Radio. Channel-hopping between KGSR and KUT made getting around SXSW nothing short of pleasurable. I missed the Refugee All Stars on KUT but did catch the Cambodian band with the Farfisa organ (yes, it did remind me of Joe King Carrasco & the Crowns doing classic Nuevo Wavo) and World Party doing the original version of the meta-philosophical “Is It Like Today?” live in studio right after hearing Eliza Gilkyson’s splendid recorded version of the same song on KGSR. My kinda segueway.
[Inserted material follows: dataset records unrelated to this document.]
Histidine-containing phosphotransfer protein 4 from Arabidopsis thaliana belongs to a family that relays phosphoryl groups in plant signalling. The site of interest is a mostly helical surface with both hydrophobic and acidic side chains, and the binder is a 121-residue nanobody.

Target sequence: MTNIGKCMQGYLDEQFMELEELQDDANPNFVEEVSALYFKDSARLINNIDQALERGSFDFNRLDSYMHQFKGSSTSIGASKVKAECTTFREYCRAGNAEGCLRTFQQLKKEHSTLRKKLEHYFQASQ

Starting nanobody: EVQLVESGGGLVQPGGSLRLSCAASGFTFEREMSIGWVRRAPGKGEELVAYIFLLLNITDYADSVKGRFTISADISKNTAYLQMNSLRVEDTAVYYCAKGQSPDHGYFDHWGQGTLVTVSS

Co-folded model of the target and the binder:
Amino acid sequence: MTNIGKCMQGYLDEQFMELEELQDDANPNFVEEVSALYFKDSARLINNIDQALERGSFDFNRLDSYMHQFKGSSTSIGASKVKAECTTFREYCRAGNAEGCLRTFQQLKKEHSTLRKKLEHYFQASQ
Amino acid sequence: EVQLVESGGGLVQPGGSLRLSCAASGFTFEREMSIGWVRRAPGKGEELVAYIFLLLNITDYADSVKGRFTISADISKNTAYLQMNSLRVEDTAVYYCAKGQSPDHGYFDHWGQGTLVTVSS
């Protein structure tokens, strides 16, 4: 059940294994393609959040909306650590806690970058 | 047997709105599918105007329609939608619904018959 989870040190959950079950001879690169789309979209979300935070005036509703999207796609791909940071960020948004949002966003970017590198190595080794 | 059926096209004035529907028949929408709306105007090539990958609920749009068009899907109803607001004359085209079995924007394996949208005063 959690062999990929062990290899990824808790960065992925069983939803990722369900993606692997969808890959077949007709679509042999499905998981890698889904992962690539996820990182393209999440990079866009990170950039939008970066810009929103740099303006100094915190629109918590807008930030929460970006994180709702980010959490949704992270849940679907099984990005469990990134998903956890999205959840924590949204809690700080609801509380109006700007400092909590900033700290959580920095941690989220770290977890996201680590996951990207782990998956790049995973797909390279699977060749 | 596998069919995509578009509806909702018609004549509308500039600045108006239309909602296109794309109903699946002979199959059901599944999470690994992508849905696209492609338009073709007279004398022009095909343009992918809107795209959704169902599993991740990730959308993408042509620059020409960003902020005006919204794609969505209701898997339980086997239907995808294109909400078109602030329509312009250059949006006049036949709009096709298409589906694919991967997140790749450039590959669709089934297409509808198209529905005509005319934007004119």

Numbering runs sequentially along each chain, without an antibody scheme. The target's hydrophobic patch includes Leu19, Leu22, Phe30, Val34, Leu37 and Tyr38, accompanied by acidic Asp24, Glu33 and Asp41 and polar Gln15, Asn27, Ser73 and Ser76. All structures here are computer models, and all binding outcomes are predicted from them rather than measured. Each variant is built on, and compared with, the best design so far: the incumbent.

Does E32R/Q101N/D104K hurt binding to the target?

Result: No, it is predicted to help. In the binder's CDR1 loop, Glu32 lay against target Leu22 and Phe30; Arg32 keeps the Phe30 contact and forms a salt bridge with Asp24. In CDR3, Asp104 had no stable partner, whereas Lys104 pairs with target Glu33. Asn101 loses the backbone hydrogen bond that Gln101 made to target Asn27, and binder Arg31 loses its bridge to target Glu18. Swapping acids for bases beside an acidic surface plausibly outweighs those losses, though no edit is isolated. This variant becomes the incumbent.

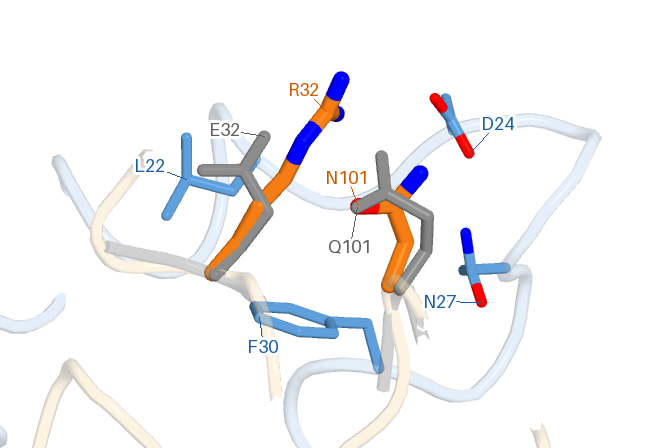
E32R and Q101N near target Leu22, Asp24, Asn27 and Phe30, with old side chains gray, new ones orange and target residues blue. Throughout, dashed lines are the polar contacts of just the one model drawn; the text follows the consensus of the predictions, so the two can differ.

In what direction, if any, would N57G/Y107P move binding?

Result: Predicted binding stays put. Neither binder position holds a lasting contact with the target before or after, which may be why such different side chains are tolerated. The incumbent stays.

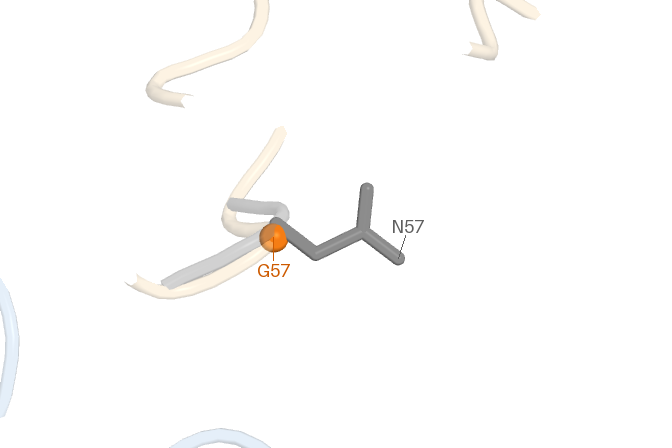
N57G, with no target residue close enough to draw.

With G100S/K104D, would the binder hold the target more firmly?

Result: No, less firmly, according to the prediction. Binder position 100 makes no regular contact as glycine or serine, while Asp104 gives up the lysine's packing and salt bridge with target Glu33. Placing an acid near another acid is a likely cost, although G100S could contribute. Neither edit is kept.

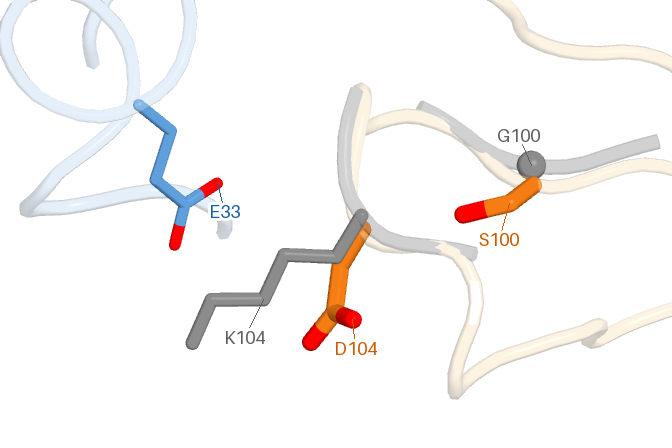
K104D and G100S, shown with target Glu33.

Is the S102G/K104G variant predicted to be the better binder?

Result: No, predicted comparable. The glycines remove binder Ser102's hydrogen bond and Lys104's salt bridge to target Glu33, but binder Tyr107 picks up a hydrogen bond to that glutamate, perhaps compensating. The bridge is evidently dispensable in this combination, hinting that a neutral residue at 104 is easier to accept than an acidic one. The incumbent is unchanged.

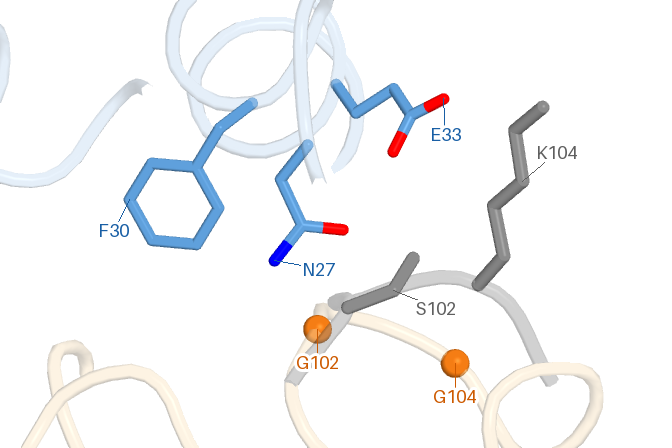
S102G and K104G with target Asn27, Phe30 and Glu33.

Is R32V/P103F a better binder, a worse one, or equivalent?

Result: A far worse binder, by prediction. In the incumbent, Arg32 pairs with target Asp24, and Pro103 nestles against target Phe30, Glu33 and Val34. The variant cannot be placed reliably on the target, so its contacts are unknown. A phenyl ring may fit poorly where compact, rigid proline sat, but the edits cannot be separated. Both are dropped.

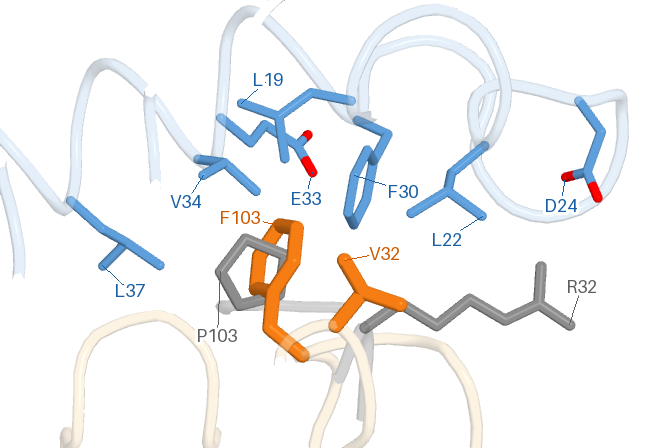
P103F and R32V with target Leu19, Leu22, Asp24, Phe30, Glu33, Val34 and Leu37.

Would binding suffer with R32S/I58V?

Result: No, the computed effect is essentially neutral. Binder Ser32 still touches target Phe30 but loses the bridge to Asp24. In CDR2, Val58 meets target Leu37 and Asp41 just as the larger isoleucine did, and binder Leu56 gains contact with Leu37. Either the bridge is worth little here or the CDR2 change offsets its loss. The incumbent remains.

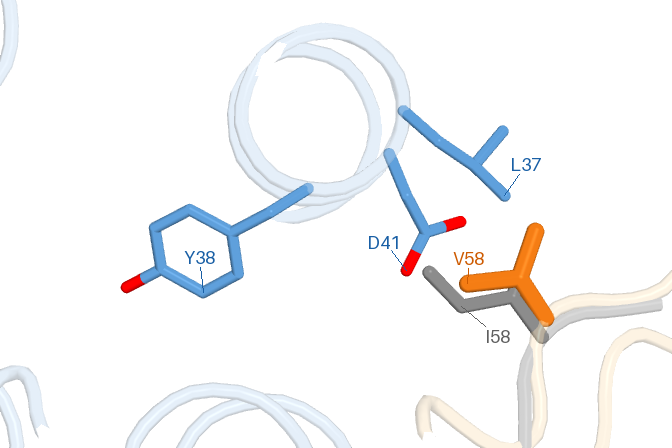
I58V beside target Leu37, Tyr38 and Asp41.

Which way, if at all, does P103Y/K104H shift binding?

Panelizing. Between a one on one with Mathew Knowles, the Destiny’s Child manager who is the Berry Gordy of the modern era, and a role playing exercise with Tony Wilson, the Factory Records/ Hacienda cat who put Manchester on the map with Mope Rock bands like Joy Division and Scritti Politti and with Ecstasy everywhere, I got my Ya-Yas out. Before going on, Wilson’s prep panel, composed mostly of mainstream industry players, chatted about the state of the biz. The fact that they were very excited about the new Starbucks record label confirmed they were all but irrelevent. I reminded one panelist, Tom Zutaut, that we met in 1985 when he was A&R at Geffen (he signed Guns & Roses and Metallica, among others) and I was managing the True Believers. “You passed on the band when you shouldn’t have,” I reminded him. “But it’s OK. Alejandro and Jon Dee Graham (Austin’s Musician of the Year this year) still have careers.” I’m not sure if Zutaut does. I hate to rub it in, but you blew it on the Troobs, Tom.